By Dhirendra Tripathi
Investing.com – Tesla (NASDAQ:) stock was down by more than 1% in Monday’s premarket trading after the company was forced to roll out a safety fix for nearly 300,00 vehicles in China, in another setback for its image in the country.
The fix, which the country’s State Administration for Market Regulation is calling a ‘recall,’ covers 249,855 Model 3 sedans and Model Y compact crossover vehicles manufactured by Tesla’s Shanghai plant, as well as 35,665 imported Model 3 cars, according to the market regulator.
The recall of the U.S. company’s automobiles came after an investigation into possible defects, which found that the cruise-control system could be accidentally activated and potentially result in an unexpected speed increase, according to a WSJ report.

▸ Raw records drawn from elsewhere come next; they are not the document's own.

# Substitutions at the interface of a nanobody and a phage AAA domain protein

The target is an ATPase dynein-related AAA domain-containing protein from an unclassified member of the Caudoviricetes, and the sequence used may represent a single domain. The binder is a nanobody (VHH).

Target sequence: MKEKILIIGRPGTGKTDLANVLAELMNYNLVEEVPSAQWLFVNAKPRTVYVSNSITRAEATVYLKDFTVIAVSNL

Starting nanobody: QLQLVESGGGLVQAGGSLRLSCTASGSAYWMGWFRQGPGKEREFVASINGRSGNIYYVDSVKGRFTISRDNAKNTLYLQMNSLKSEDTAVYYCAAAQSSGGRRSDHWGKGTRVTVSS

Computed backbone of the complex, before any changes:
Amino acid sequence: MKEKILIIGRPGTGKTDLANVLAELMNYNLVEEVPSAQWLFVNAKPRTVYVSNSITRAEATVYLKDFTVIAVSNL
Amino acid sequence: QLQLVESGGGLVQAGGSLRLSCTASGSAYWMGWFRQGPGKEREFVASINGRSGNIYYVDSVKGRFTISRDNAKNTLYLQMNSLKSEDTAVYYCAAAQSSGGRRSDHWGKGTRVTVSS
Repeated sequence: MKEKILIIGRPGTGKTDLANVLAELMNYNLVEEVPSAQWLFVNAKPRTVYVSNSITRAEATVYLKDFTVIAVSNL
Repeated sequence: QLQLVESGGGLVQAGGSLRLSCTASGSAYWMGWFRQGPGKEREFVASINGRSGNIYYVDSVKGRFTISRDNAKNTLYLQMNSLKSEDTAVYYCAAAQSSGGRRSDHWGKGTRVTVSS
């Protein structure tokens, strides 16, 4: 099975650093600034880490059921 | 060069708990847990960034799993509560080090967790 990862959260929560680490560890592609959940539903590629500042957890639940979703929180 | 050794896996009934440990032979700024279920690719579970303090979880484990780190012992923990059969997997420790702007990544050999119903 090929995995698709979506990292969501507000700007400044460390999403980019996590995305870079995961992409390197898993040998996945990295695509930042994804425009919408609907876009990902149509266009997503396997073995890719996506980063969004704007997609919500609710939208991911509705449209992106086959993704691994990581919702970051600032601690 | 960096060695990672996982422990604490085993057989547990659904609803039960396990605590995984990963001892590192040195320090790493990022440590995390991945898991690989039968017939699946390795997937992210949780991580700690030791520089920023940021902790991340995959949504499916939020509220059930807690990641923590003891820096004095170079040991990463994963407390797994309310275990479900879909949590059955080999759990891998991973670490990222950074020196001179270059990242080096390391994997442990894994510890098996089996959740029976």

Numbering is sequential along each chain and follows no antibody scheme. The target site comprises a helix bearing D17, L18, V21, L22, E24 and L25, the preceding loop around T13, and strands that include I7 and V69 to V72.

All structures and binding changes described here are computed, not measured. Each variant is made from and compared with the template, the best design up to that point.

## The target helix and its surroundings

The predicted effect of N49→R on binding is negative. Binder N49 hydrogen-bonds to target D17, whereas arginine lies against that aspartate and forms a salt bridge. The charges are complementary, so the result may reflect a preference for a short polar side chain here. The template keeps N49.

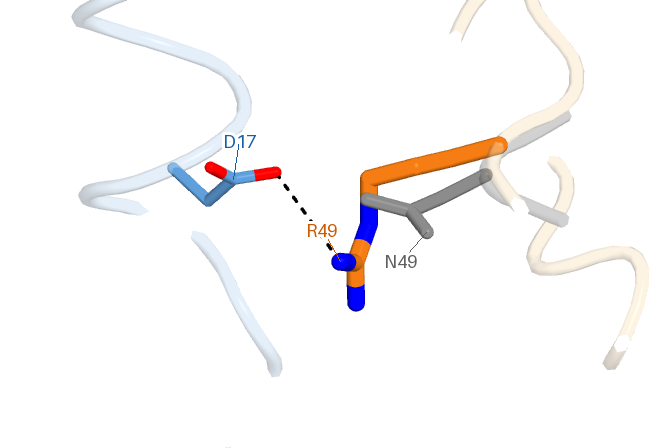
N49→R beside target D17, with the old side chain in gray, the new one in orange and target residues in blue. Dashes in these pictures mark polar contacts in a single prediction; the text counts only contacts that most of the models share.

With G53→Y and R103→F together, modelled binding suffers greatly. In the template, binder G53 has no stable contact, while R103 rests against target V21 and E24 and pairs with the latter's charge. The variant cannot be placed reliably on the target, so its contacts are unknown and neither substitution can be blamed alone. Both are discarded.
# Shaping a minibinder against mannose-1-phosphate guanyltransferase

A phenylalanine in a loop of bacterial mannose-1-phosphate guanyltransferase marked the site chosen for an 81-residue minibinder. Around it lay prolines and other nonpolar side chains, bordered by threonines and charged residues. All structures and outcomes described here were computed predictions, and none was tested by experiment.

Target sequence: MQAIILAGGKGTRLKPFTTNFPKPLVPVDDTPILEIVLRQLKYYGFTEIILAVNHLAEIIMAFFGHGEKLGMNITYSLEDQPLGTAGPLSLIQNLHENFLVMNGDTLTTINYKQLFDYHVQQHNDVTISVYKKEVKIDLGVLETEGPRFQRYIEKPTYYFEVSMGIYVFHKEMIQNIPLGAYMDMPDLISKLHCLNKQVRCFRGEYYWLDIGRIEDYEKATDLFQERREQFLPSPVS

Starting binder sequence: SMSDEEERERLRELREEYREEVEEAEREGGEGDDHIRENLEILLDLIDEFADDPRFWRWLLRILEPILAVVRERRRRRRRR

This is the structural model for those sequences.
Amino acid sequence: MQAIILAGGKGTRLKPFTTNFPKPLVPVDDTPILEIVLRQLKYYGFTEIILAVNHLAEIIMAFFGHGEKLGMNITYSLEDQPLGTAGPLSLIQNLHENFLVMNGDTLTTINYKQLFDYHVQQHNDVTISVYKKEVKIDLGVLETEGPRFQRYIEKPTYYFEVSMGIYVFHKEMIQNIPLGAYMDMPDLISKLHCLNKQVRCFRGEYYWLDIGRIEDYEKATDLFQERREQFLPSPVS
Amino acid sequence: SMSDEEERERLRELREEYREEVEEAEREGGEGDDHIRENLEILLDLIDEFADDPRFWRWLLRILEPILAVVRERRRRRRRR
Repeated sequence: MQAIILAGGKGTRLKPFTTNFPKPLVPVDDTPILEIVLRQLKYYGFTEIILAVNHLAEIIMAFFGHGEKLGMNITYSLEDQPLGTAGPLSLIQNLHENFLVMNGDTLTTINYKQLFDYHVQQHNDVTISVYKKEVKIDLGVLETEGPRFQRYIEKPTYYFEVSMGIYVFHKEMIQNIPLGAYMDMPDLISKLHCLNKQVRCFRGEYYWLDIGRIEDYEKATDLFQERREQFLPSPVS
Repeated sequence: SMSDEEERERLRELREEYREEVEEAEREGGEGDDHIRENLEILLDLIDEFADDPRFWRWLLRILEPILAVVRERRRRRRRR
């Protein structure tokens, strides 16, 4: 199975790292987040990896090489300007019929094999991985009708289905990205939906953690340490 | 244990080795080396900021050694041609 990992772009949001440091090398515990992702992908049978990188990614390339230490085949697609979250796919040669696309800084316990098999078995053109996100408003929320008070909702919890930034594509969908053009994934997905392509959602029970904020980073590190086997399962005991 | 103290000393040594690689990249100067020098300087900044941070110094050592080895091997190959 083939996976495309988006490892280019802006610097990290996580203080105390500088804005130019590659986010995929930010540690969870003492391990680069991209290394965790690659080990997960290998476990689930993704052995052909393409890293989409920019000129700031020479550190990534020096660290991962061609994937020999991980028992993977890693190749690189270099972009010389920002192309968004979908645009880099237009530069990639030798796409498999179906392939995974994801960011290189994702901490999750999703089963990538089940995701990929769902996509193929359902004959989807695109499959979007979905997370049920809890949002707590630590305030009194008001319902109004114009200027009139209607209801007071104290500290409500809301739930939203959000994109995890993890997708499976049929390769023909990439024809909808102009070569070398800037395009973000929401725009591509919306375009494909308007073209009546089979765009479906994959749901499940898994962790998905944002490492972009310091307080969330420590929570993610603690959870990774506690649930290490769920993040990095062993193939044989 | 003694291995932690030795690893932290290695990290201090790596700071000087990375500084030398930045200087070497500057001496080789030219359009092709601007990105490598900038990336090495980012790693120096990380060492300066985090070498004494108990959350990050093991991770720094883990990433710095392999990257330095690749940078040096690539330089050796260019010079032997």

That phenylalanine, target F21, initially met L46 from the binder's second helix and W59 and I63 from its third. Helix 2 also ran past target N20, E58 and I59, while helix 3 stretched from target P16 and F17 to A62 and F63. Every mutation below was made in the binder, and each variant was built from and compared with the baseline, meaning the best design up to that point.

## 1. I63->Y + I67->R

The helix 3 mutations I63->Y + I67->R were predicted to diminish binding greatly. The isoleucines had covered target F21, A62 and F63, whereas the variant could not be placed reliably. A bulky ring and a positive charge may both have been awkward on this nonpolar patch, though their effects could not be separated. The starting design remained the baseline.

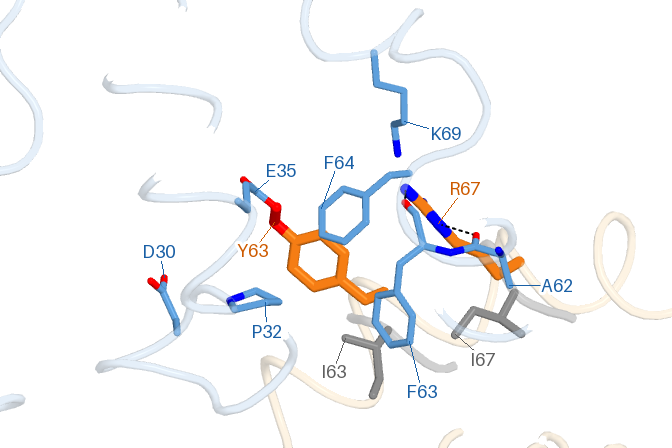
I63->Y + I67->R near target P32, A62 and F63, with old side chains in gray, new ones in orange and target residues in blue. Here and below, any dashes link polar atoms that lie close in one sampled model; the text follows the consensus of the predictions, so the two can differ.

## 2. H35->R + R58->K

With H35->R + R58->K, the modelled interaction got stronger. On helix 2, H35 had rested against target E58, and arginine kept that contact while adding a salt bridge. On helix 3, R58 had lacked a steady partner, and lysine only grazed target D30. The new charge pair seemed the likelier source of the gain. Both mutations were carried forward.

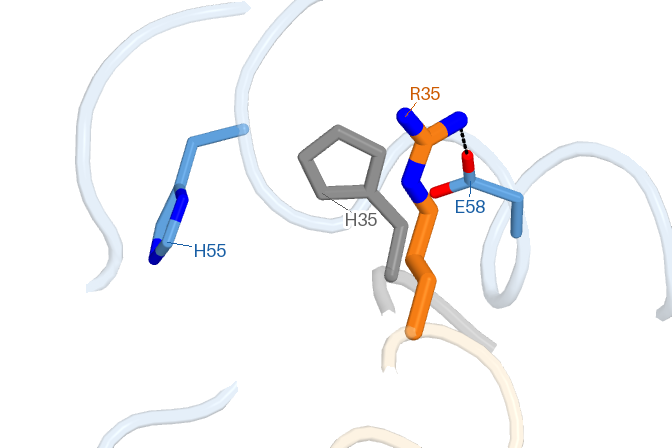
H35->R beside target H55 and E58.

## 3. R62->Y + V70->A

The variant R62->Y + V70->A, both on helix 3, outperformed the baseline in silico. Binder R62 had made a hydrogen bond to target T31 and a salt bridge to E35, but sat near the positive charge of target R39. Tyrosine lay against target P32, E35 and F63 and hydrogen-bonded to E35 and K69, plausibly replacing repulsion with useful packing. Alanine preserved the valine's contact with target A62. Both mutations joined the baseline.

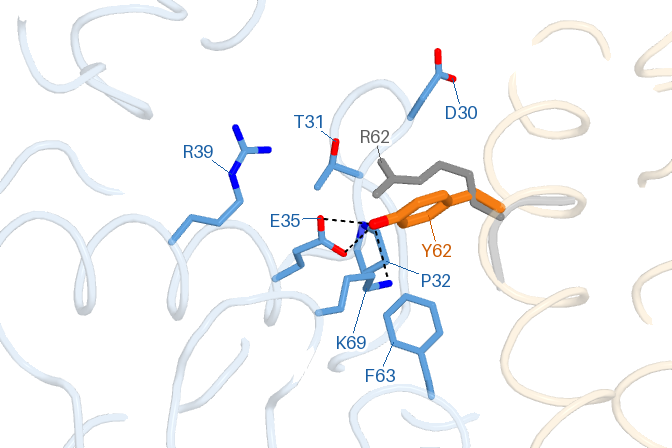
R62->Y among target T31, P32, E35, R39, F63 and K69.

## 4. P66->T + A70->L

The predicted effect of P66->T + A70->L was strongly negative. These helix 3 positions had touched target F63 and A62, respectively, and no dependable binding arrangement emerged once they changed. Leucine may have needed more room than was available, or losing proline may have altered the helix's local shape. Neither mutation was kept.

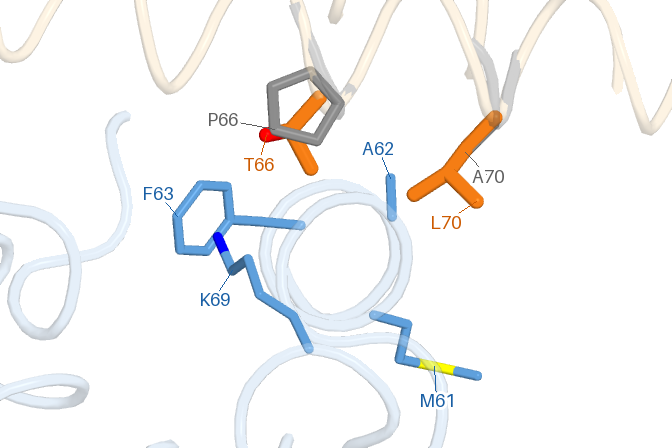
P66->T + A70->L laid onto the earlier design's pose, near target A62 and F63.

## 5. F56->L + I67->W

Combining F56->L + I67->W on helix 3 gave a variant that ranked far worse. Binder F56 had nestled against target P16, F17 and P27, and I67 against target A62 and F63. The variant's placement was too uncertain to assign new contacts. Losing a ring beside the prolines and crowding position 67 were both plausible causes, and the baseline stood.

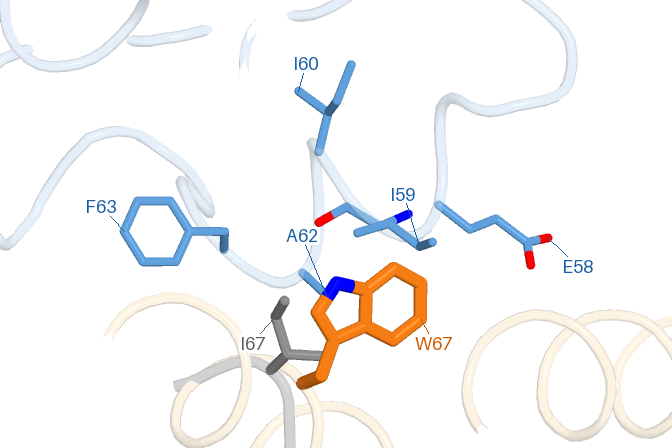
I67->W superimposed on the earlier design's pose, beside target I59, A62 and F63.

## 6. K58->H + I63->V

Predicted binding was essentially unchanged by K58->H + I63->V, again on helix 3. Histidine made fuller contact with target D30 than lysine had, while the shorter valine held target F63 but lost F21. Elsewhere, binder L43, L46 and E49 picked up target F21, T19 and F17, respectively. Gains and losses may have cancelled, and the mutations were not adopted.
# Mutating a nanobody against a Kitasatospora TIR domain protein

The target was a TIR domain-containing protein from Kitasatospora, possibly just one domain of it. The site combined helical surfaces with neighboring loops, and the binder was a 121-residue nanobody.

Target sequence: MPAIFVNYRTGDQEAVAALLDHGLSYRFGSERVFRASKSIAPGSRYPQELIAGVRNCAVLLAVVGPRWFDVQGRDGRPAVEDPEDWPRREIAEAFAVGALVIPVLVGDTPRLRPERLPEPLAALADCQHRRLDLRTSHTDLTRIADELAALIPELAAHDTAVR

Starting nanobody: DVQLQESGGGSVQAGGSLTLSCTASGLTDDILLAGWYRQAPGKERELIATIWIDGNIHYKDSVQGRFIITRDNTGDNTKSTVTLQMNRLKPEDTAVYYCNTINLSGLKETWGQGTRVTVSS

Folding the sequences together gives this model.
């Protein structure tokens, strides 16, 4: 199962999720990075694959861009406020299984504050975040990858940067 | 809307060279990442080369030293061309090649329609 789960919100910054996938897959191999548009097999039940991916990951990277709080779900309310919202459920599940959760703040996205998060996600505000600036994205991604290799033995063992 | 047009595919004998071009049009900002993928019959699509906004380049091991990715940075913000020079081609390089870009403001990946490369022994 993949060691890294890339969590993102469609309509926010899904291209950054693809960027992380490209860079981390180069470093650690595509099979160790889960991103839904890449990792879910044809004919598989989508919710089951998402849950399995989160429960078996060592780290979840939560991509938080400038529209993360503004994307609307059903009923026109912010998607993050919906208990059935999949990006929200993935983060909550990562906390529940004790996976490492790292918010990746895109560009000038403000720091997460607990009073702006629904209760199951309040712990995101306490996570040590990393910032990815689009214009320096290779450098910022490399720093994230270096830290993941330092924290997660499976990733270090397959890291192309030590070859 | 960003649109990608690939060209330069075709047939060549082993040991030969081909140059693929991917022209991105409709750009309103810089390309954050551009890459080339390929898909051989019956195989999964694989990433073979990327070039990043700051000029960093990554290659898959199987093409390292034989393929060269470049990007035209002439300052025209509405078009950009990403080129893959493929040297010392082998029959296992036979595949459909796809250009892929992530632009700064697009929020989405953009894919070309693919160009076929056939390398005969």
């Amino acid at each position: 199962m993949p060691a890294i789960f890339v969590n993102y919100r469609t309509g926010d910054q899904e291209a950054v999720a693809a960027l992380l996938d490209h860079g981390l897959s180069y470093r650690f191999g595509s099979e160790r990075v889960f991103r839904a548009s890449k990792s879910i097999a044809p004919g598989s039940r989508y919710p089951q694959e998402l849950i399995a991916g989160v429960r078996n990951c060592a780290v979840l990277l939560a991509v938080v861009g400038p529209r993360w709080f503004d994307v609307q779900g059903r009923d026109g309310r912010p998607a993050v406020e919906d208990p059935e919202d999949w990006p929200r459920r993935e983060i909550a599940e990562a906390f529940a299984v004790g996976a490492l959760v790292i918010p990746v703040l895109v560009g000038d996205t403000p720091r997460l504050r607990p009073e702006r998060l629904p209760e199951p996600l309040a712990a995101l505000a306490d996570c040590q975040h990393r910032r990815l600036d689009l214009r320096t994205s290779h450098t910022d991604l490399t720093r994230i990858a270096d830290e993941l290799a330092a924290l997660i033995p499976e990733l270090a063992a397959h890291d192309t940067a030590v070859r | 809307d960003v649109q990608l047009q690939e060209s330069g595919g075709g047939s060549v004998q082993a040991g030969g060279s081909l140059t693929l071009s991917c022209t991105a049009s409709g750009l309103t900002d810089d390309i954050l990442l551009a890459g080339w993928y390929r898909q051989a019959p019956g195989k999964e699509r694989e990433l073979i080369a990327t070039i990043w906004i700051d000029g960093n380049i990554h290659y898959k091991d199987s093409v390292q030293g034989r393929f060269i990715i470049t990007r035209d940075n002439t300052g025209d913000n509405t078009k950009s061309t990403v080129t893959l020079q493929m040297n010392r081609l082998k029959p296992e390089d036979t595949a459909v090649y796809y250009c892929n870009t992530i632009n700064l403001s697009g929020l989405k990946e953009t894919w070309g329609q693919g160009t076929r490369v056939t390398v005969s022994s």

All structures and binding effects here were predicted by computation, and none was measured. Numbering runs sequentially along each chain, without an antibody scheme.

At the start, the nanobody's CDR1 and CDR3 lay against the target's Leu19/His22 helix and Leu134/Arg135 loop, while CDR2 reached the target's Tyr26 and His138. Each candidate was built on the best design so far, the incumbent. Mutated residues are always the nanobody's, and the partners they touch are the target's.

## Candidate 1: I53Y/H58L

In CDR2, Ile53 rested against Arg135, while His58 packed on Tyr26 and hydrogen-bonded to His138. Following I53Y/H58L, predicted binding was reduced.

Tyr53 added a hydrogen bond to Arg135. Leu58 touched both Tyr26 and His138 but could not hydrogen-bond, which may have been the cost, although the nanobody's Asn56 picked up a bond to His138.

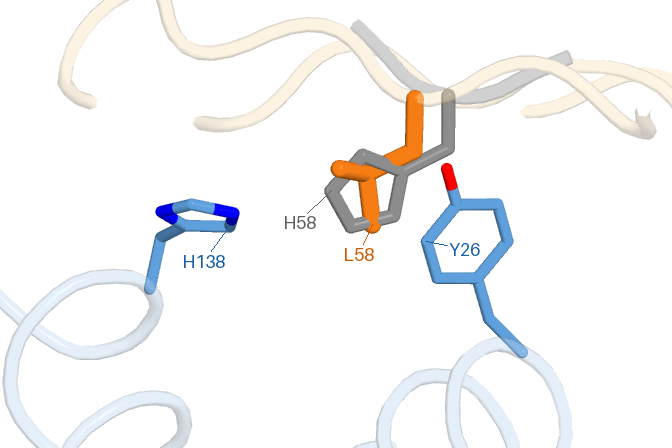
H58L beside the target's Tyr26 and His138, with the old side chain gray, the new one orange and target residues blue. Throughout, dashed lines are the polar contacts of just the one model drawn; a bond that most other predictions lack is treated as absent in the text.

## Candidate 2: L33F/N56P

As per the report, Tesla has asked its customers to upgrade their cruise-control software remotely and doesn’t require going to the dealer.
China is the world’s largest market for EVs and Tesla’s largest outside the U.S. It’s important for Tesla not just because of its market size but also because it acts as a large source of parts and raw materials that go into its vehicles and batteries.
Tesla has had to fight at various ends in China over the last few months, from customer and regulatory complaints over brake issues in its cars to security concerns over the cameras in its vehicles to rising competition from the likes of local carmakers like Geely, Nio (NYSE:) and Xpeng.